Germany cooperated with Putin's army AFTER his aggression in Georgia

From TVP World:

"Berlin ‘planned to train Russian forces’ before Putin’s Crimea grab

11.10.2025

Germany was engaged in major plans to help train and modernize the Russian army until Moscow annexed Crimea in 2014, German weekly Der Spiegel has reported.

Among the plans were the creation of training centers in Russia as part of a billion-euro deal, the weekly wrote on Friday. 

According to the paper, the plans were hatched following the 2008 Russia-Georgia war, which exposed the poor state of Russia’s military.  

Following the campaign, President Vladimir Putin ordered an overhaul of Russia’s armed forces to bring them into the 21st century. And his partner of choice was Germany. 

Berlin under Chancellor Angela Merkel was more than enthusiastic about the prospect and put pressure on Germany’s defense sector to cooperate with Moscow.

One of the key plans was the creation of eight training centers across Russia, featuring the latest state-of-the art laser technology to simulate modern combat. The industrial partner in the enterprise was to be German defense giant Rheinmetall. 

Berlin justified the plans in terms of realpolitik. "We have a security policy interest in a modern, well-led Russian army," said then-defense minister Thomas de Maizière in 2011.

The German government’s rationale was that military cooperation engenders trust, and trust secures peace, according to Der Spiegel. The federal government also hoped to learn more about Russia’s military vulnerabilities through the arrangements.

Officers and officials were exchanged at the highest levels, plans were forged for a billion-euro deal between Rheinmetall and Russia’s defense ministry, and military drills were foreseen inside Russia, by NATO’s eastern flank. 

These exercises sent alarm bells ringing in Poland, Finland, and the Baltic states, Der Spiegel wrote, as they raised the specter of the 1939 Molotov-Ribbentrop pact that led to World War II. 

The rest of NATO did not share Germany’s good faith in Moscow, nor the conviction that cooperation was the road to peace and security in Europe. 

But the plans continued, including a €135 million contract for Rheinmetall to build the first training complex, in Russia’s Volga region. The first joint military exercises were planned for 2014.

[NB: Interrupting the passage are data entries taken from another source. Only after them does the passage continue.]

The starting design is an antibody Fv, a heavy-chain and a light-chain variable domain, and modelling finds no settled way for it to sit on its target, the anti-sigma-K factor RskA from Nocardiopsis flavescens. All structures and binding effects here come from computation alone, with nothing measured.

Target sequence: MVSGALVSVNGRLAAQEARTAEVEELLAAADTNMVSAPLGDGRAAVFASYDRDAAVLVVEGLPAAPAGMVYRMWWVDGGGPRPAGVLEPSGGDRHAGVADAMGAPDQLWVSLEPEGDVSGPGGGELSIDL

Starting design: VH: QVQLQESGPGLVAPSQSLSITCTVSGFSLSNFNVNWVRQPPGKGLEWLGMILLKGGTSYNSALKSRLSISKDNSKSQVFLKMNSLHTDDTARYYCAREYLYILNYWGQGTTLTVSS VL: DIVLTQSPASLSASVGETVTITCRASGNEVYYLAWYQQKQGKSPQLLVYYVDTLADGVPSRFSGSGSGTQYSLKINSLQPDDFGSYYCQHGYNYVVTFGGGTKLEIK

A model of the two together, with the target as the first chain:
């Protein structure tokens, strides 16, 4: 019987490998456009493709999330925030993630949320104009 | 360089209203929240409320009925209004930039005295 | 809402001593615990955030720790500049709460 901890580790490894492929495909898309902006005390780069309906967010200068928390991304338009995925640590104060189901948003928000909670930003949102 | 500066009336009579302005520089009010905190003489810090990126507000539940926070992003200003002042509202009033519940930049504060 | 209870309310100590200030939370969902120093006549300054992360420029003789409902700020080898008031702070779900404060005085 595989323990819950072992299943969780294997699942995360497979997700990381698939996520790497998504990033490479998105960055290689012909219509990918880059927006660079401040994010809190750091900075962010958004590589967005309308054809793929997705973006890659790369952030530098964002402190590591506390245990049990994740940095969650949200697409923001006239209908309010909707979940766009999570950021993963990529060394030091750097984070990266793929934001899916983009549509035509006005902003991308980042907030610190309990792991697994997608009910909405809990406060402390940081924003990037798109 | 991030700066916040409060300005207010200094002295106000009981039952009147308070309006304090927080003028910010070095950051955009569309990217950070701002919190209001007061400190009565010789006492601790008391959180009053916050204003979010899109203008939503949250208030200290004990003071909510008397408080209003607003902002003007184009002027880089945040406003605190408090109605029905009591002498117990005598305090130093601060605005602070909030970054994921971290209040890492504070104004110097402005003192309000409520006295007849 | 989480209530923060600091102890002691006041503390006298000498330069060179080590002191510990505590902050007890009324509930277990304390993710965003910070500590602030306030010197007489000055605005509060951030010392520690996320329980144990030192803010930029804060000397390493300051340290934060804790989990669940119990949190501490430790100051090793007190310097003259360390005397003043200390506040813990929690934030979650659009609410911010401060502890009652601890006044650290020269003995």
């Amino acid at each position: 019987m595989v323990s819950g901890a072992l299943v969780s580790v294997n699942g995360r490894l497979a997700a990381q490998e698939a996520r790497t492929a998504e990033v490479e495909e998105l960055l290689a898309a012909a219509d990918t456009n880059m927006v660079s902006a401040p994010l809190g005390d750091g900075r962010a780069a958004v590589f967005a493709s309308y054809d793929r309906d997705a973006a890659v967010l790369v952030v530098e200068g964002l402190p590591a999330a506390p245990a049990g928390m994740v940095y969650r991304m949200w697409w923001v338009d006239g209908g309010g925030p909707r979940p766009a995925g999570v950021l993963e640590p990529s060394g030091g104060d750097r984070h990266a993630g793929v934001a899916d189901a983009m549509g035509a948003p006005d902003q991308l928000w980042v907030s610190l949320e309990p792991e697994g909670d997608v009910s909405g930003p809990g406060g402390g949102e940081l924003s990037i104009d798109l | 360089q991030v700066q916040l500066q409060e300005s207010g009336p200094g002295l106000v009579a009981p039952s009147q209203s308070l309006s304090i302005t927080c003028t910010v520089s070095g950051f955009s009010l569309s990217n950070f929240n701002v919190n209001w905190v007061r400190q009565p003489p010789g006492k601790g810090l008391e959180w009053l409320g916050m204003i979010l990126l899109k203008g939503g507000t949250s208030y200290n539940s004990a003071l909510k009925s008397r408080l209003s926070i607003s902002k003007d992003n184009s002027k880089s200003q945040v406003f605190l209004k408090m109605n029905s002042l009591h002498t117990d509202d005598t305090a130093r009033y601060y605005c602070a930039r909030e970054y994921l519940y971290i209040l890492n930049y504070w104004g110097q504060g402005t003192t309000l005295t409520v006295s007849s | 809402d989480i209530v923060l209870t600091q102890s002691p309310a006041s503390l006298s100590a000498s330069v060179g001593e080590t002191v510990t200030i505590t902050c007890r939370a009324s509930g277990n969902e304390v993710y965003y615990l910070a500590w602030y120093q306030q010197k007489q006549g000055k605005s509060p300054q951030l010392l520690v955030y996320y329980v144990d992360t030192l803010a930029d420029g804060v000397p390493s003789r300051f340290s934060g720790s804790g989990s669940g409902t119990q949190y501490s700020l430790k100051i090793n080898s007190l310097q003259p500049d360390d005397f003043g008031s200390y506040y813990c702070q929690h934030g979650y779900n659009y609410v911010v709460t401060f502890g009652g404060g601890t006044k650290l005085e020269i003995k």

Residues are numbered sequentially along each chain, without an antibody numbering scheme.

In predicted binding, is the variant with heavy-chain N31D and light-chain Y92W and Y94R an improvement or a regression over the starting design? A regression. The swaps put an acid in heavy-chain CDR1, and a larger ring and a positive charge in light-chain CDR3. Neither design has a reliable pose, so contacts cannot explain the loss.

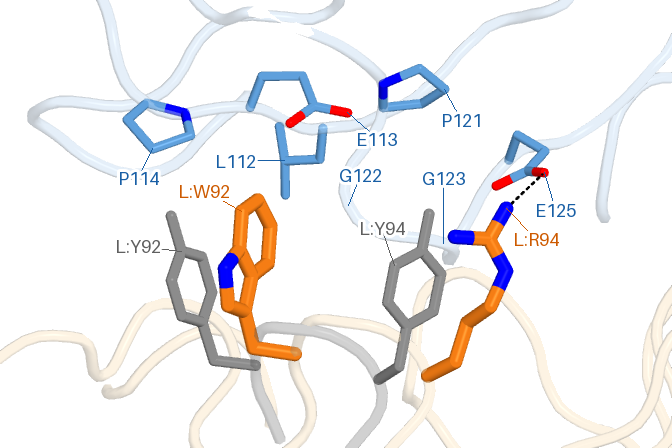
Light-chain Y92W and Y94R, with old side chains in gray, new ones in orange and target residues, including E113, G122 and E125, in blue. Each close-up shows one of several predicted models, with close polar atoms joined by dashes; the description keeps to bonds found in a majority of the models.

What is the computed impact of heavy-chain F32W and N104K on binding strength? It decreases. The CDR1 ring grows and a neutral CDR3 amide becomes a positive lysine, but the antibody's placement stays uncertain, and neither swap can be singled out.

But geopolitics took a different turn. Even before Russia’s annexation that year of Ukraine’s Crimean Peninsula, a Russian army general, Valery Gerasimov, gave a notorious speech at the Academy of Military Sciences in which he said the rules of war had changed. 

The so-called Gerasimov Doctrine was that war does not need to be declared or even fought. The same objectives, he argued, could be achieved through the "widespread use of disinformation, political, economic, humanitarian, and other non-military measures."

The new reality was too real for Berlin’s realpolitik and the military pact with Moscow was shelved. Rheinmetall threatened legal action against its own government and main customer for lost contracts, but the parties eventually reached a settlement out of court. 

The equipment earmarked the Volga training center remains in storage by Rheinmetall and, after Moscow’s 2022 invasion of Ukraine, the company considered making it available to Ukraine free of charge, as an act of solidarity as well as a PR stunt, Der Spiegel reported.

The training center in Mulino, Volga, went ahead without Rheinmetall and in 2021 served as one of the venues for Russia’s last big ‘Zapad’ training maneuvers prior to its invasion of its western neighbor."